“From farmers to Lords, just like in the movies
Between the years 1880 and 1920 Lloret de Mar underwent a radical change which transformed the town from top to bottom. It went from being a town of farmers and fishermen who ended up having to emigrate, to being a prosperous town and with, in particular, a future. Many of those Lloretencs who emigrated to America seeking fortune kept a close relationship with the town they were born in. They were the Indianos, who in Lloret de Mar were called Americanos. The fortunes that some of those Lloretencs amassed resulted in improvements in the urban planning, health, education and general standard of living. At the same time, those who returned built houses and stately homes which today are part of a legacy that changed the face of Lloret de Mar’s personality forever.

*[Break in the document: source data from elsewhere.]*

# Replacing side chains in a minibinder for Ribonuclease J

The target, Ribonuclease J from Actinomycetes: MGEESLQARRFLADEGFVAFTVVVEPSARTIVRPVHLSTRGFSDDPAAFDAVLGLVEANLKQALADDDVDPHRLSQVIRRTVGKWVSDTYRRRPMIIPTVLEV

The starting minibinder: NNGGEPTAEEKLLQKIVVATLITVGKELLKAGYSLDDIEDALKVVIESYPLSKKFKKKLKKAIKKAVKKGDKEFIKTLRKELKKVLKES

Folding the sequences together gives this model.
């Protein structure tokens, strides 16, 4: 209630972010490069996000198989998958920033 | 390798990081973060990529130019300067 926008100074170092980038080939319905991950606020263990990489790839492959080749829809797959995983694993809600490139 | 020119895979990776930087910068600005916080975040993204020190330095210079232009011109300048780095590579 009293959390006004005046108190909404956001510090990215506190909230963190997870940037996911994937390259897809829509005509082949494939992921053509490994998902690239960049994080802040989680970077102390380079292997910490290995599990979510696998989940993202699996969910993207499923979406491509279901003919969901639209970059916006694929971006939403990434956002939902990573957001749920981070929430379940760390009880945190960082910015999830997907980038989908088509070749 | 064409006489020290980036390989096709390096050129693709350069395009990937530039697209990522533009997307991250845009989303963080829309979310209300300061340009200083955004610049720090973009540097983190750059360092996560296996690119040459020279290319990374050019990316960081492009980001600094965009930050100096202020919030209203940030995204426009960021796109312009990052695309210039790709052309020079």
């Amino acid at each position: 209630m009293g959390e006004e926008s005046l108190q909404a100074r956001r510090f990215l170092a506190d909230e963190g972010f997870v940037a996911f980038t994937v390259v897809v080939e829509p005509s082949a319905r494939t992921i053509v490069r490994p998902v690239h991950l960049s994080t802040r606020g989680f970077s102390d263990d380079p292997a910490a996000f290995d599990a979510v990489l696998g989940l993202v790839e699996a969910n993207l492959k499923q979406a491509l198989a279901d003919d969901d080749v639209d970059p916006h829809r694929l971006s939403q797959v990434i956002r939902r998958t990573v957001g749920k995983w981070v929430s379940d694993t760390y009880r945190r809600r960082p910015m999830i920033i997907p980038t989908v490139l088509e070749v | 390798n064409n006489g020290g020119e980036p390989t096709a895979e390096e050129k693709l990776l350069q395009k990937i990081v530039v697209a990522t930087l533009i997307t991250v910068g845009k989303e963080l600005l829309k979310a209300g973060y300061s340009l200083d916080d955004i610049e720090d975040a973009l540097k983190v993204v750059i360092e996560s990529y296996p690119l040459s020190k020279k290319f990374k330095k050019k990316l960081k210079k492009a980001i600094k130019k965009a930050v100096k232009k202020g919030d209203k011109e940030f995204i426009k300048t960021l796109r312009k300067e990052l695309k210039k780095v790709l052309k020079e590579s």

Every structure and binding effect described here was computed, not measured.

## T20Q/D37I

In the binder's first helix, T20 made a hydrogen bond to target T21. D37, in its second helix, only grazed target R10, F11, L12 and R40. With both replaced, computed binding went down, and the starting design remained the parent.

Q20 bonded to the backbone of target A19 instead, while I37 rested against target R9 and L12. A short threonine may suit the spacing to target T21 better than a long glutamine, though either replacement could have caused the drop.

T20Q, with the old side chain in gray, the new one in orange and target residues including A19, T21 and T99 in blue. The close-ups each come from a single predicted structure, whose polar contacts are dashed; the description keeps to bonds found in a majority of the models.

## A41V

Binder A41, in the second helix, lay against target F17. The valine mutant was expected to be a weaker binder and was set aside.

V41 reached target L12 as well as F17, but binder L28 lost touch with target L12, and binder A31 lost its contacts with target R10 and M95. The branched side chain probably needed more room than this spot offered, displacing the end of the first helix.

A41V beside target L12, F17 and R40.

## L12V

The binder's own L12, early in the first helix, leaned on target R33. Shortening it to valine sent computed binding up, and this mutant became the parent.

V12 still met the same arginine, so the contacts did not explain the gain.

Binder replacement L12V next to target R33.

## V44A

In 1778, King Charles III promulgated the Decree of Free Trade with the American colonies and this was the definitive drive for which many embarked on this adventure. It was the era in which big boats were starting to be built on the beaches of Lloret to head for America.
The Americanos fair is a yearly tribute that the town pays to a period of its past without which Lloret de Mar wouldn't be the same today. Recovering the Indiano atmosphere from the beginning of the XIX century, Lloret takes a trip back in time to go back and relive a part of its past: antiques market, exhibitions, parades, music, workshops, dramatised tours…Everything necessary for Be an Indiano.
The boats took between four and six months to make the voyage between Lloret and Santiago de Cuba.
Nicolau Font i Maig went to Jaruco (Cuba) after being asked to go there by his uncle and he returned to Lloret with a great fortune. Known as the Count of Jaruco, a noble title that he didn’t accept due to his Catalan ideals, he was the driving force behind the rehabilitation of the Santuario de la Virgen María de Gracia in Sant Pere del Bosc in 1898.
A unique character, Font lived between Cuba and Paris and then he returned to Lloret to spend the last years of his life in a contemplative way in his spectacular Lloretenc mansion which today is converted into a house-museum called Can Font.
The Lloretenc Narcís Gelats was a banker and entrepreneur who began his voyage to Cuba in 1860. After studying finance in the United States, Narcís founded Banco Gelats in Havana together with his brother Joan and his uncle. Banco Gelats quickly became the biggest bank on the island. Apart from his success as an entrepreneur, Gelats was a great benefactor and he never forgot where he came from.
In Lloret he funded the construction work on the chapel of Santísimo Sacramento of the church of Sant Romà and also donated money and helped members of the church through education and charity.